[Work request] Count the lines below that contain "respectively". Give only the number.

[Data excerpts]
#####

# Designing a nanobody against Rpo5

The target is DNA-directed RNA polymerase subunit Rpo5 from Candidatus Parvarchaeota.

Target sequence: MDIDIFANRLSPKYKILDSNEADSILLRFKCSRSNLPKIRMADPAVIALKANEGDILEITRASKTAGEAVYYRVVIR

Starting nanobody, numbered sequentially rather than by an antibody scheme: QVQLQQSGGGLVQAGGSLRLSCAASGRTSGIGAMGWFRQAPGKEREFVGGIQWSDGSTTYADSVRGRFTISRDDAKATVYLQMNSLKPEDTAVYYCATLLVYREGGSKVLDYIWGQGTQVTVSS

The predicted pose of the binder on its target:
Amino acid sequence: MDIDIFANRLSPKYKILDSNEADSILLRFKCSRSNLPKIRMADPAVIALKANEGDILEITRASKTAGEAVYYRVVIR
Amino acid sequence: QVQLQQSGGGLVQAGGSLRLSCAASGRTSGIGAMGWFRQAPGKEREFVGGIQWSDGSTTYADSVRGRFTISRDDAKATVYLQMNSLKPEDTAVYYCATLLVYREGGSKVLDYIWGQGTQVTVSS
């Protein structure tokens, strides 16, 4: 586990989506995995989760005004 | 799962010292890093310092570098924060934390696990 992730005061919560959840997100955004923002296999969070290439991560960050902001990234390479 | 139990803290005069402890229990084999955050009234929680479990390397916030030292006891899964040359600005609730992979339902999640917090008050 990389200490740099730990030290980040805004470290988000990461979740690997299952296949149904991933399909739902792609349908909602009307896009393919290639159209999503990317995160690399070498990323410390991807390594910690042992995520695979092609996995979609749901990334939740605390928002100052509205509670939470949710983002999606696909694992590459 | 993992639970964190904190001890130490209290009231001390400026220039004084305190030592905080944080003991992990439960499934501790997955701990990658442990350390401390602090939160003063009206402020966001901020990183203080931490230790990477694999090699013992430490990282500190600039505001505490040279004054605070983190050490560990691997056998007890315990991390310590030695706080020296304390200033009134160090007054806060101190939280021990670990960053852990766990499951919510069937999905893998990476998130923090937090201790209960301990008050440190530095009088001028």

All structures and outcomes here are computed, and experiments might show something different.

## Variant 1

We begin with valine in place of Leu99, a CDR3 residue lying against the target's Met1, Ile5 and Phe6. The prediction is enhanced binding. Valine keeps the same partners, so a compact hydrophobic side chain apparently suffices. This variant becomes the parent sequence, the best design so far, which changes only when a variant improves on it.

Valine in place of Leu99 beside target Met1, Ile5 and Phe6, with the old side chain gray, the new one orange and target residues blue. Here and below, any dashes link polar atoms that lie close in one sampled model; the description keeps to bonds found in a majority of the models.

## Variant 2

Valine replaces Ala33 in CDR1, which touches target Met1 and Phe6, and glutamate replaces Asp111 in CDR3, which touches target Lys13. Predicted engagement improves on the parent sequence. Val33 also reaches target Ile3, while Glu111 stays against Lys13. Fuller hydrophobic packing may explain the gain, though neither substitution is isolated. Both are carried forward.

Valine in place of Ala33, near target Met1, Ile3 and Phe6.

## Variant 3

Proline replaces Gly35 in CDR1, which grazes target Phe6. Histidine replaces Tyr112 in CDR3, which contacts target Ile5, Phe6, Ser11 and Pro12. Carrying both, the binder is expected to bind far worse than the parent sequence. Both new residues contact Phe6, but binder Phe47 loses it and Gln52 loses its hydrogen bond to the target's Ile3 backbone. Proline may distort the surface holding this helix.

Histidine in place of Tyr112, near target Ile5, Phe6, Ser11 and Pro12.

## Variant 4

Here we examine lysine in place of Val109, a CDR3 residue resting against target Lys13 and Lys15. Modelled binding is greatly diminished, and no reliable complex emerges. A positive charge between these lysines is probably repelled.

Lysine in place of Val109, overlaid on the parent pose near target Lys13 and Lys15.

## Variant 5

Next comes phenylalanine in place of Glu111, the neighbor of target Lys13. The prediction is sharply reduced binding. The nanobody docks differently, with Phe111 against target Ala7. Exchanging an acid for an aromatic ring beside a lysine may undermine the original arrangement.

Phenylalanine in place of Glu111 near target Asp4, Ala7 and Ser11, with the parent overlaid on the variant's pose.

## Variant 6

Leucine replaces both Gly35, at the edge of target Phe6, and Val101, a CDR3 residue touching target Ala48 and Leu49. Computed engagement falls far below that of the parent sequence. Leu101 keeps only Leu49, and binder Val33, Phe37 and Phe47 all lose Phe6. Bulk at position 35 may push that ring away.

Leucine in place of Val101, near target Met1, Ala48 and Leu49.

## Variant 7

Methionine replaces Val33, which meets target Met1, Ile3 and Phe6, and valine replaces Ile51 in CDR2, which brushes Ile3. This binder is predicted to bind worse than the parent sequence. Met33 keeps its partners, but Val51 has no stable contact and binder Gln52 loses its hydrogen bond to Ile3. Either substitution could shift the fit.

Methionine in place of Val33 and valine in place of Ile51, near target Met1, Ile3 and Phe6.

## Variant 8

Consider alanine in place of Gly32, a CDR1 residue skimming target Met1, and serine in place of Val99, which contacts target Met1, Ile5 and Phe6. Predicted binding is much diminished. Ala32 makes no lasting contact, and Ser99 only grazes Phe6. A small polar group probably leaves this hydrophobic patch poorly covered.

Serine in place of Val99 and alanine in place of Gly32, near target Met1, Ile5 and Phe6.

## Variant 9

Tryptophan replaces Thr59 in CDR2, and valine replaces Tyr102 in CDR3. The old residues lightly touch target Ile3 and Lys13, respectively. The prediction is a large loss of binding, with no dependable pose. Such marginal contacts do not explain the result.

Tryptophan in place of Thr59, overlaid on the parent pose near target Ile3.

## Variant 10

#####

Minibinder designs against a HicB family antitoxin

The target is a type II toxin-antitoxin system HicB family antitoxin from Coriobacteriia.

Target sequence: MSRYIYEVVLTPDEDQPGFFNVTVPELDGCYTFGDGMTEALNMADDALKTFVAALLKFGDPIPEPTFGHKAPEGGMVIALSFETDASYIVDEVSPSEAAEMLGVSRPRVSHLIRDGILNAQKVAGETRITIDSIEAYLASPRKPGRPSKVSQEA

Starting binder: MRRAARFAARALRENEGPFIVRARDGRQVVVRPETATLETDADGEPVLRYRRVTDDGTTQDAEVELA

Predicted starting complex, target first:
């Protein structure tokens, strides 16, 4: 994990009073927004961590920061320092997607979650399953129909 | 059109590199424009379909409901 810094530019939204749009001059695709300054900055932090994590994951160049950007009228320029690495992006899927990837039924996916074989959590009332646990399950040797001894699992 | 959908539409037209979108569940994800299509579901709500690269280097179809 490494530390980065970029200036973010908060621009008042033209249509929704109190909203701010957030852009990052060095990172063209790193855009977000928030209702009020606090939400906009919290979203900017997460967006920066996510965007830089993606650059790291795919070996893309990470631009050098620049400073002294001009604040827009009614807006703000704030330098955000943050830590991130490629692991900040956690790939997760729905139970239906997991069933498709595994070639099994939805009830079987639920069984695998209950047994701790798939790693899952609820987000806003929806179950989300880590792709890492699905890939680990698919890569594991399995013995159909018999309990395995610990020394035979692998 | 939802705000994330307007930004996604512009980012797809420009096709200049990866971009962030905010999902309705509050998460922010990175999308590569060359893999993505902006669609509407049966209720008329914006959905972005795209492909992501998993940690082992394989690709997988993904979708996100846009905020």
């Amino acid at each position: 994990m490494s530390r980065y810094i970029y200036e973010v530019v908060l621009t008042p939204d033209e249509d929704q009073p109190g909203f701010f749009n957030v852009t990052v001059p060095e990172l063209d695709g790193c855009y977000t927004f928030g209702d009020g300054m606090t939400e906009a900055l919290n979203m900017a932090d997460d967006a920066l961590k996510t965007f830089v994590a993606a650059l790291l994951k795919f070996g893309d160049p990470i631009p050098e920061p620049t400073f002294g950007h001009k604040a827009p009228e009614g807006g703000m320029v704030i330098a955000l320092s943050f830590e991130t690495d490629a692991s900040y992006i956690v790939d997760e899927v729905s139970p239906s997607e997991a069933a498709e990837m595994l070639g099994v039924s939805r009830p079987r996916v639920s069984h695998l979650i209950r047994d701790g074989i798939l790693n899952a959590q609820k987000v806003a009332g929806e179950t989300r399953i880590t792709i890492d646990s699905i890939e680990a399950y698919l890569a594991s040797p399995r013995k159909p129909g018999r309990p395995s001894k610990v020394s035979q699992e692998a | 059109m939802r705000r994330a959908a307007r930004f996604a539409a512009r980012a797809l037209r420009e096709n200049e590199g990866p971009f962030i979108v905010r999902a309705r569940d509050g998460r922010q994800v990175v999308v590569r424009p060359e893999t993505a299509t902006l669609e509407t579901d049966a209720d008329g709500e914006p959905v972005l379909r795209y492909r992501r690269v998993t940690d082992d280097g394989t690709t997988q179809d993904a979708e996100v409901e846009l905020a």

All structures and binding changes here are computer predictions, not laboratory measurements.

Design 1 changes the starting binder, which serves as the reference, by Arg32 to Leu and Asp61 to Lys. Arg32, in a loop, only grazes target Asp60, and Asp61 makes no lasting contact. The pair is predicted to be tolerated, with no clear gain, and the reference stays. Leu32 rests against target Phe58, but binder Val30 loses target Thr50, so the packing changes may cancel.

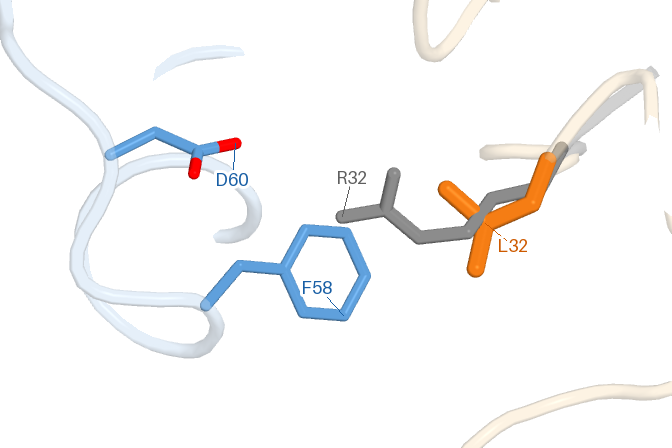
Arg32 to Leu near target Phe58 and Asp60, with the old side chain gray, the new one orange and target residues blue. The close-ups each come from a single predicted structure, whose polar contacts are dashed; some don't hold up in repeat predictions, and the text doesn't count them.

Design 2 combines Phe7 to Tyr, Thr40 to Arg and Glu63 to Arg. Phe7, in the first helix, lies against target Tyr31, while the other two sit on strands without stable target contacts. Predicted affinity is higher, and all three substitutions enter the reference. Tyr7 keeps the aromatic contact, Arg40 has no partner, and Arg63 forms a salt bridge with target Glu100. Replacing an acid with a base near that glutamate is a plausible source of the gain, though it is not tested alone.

#####

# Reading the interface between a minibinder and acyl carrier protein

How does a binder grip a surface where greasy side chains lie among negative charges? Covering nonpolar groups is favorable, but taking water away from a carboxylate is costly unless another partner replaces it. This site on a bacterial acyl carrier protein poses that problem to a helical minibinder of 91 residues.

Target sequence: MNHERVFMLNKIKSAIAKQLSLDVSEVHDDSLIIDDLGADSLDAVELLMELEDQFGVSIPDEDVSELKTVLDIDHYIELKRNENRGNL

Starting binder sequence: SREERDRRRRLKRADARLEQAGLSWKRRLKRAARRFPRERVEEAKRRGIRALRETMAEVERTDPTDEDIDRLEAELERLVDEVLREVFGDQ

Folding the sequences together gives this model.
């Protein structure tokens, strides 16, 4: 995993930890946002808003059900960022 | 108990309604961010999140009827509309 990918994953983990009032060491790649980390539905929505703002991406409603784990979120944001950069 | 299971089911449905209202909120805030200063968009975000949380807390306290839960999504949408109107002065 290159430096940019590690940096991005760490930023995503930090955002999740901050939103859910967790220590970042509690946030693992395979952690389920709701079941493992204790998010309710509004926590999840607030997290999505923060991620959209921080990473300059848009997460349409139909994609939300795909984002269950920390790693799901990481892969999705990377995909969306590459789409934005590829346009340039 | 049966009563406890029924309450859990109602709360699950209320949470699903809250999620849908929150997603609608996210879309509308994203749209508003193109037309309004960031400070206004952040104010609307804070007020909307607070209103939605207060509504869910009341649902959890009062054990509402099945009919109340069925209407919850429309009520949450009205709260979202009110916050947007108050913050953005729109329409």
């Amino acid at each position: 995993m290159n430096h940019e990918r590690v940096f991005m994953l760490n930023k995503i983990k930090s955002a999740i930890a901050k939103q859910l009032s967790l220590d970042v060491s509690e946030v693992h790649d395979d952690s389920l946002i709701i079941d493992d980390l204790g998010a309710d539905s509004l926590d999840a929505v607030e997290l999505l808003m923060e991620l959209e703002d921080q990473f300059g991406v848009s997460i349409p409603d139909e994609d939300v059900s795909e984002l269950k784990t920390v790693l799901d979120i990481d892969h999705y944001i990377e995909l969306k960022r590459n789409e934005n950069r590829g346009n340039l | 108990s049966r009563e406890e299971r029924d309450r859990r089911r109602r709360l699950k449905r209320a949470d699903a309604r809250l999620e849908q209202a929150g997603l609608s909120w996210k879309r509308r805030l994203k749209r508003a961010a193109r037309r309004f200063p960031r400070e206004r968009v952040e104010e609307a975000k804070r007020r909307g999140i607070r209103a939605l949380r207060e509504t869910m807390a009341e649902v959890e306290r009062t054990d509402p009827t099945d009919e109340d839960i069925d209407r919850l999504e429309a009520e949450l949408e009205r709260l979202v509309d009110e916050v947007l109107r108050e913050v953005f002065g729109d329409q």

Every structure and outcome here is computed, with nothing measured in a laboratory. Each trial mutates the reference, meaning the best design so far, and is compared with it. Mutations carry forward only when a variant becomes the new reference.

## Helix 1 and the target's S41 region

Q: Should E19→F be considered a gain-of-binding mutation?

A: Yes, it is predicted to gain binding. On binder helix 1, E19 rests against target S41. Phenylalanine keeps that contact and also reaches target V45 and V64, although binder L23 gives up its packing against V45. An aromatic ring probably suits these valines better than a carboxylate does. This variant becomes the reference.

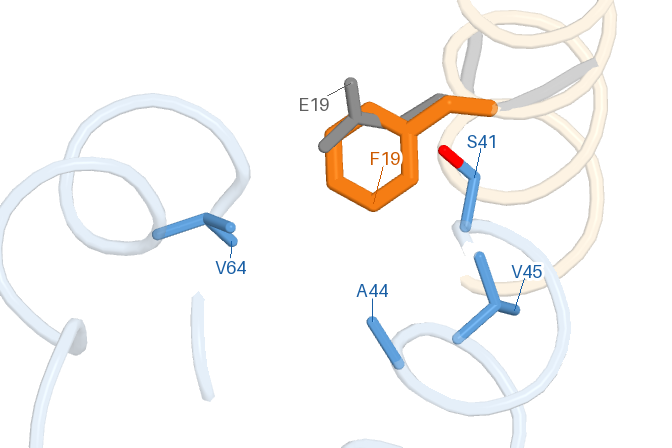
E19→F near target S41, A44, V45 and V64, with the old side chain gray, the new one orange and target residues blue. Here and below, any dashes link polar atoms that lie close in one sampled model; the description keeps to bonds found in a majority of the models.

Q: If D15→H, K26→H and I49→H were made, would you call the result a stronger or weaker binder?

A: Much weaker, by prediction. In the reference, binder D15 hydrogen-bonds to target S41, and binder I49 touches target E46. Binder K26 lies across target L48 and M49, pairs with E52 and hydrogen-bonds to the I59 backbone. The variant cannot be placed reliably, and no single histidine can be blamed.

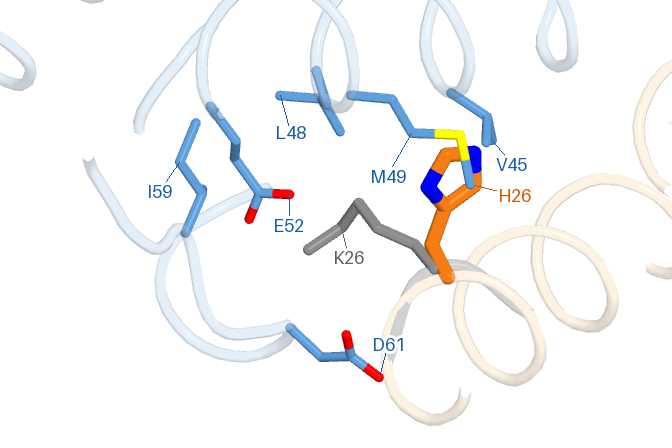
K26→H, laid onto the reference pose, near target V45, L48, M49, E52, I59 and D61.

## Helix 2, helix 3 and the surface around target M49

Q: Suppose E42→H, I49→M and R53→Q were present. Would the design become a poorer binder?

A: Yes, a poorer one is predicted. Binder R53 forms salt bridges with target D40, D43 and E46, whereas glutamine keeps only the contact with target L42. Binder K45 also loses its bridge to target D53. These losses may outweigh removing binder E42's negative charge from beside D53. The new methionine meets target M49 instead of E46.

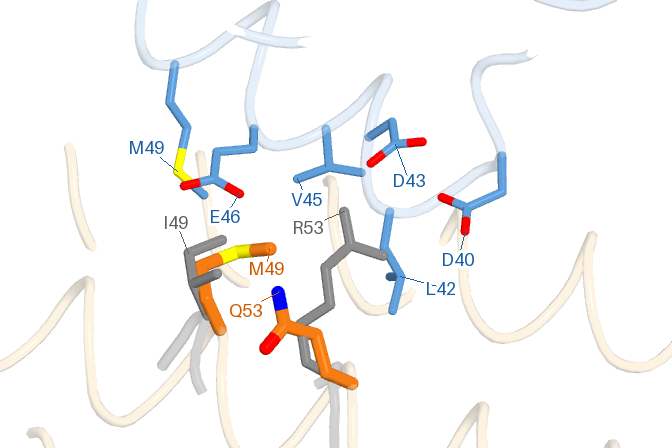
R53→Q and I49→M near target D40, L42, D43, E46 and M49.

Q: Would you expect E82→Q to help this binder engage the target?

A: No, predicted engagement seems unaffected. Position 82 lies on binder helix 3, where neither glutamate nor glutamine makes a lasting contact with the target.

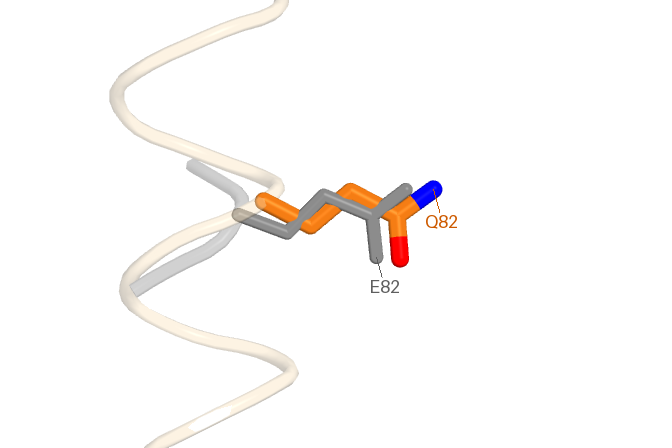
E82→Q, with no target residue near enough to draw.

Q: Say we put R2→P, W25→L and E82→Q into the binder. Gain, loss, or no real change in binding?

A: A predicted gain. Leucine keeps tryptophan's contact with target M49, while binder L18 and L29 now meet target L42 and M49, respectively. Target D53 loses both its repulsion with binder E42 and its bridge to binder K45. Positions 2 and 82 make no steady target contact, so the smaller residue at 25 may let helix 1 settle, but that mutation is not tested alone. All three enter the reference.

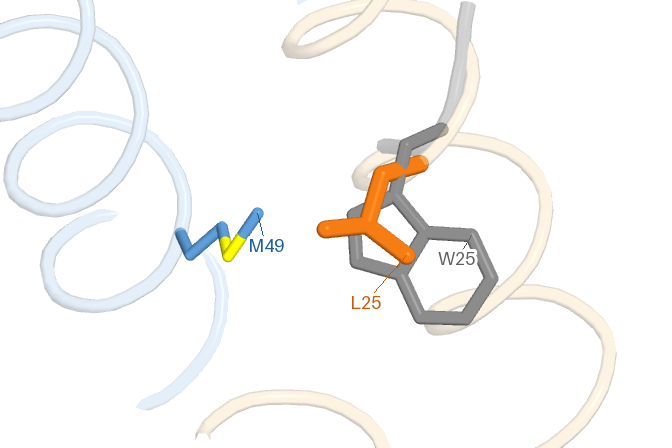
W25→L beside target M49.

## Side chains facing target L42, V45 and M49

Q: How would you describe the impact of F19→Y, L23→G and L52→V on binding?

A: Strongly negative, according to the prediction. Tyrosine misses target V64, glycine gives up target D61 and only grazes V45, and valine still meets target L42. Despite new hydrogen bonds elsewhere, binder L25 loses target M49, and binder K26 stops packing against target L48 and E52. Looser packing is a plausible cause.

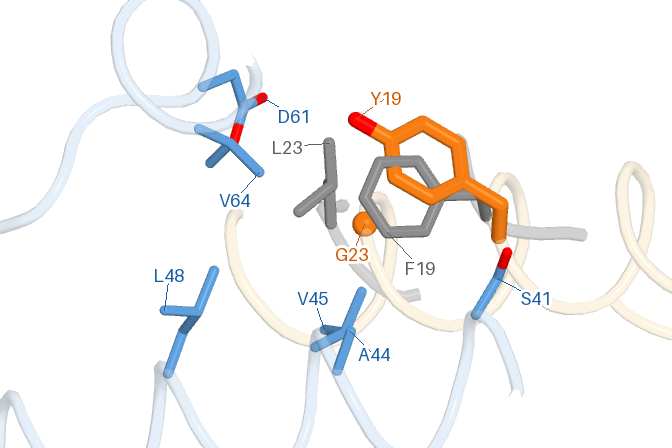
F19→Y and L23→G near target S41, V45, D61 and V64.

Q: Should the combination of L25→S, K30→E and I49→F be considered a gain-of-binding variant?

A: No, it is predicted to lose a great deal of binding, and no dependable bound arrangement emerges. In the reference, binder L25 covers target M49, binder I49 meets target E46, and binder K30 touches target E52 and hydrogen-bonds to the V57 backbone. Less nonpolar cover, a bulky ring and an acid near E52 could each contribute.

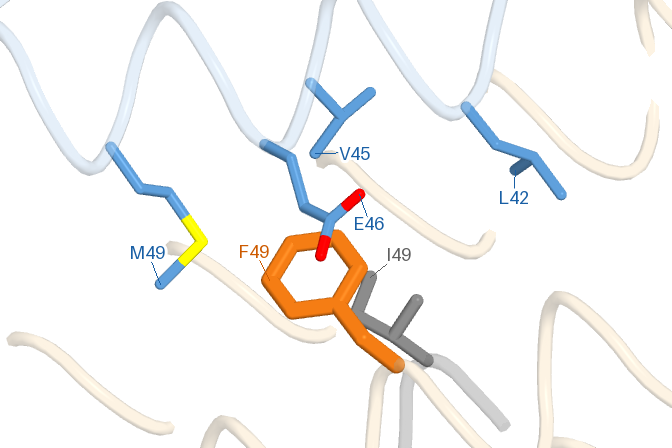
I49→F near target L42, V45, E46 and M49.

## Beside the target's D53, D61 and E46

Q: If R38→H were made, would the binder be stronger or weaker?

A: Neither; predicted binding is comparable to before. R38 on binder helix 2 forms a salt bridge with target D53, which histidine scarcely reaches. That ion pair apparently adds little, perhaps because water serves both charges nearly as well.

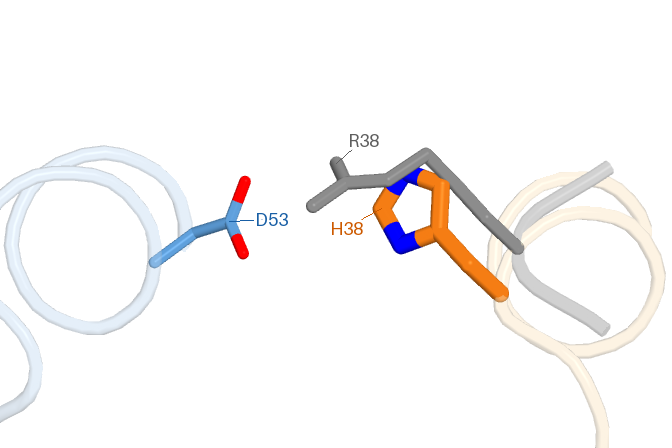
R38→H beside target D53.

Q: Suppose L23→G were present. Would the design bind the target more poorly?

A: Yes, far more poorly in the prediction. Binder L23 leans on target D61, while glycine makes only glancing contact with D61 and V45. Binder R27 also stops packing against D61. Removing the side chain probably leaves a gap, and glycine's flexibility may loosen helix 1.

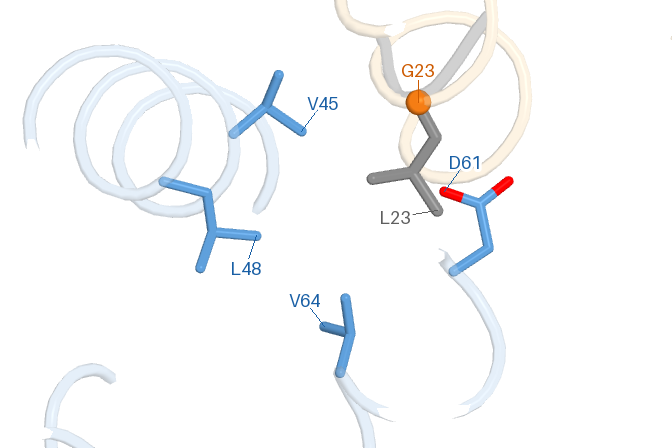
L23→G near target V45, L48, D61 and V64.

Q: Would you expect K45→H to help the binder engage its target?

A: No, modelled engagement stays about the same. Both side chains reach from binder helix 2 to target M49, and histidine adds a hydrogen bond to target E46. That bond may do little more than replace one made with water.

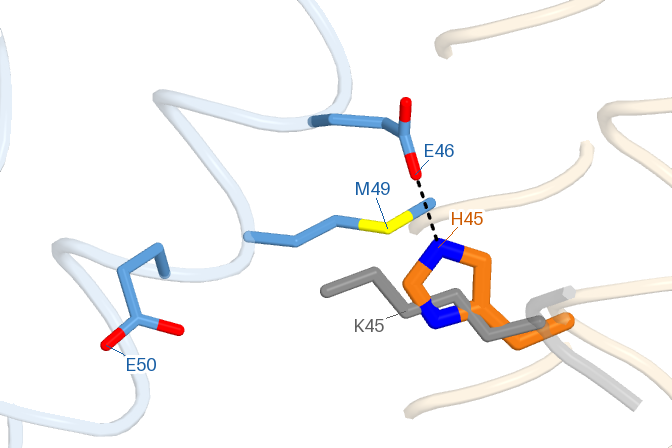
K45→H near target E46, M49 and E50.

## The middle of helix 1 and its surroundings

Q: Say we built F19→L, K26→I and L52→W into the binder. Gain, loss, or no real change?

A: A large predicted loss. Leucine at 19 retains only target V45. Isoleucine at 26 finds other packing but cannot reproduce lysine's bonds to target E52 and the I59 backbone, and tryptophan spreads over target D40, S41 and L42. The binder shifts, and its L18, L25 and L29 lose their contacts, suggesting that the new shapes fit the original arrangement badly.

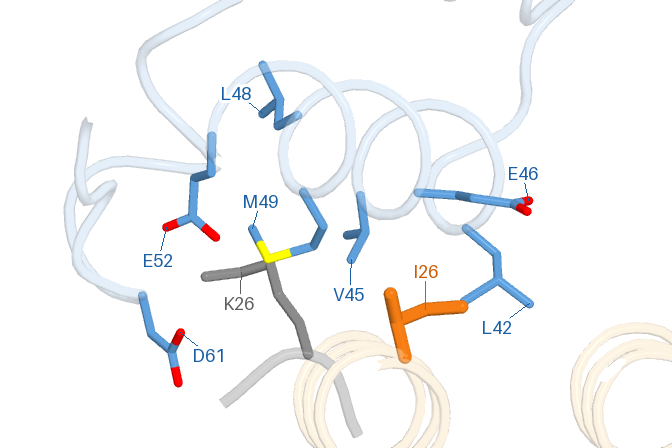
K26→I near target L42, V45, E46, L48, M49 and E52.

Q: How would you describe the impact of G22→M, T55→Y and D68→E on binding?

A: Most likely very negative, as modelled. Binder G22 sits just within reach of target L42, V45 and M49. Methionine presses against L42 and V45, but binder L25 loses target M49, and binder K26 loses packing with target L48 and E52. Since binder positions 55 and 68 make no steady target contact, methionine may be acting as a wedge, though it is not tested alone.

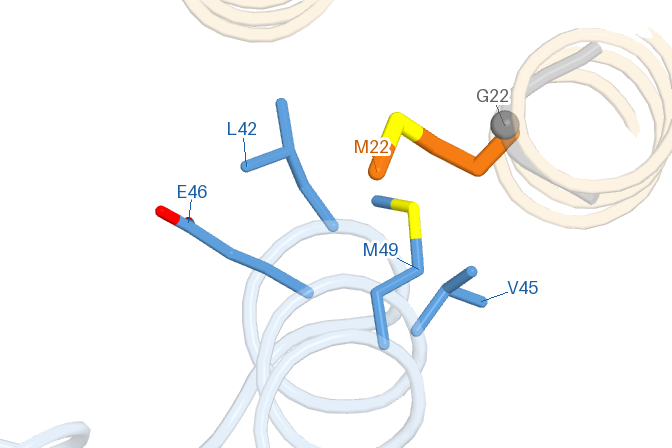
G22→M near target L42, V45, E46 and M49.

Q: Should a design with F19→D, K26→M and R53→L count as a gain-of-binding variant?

#####

[Response area] 2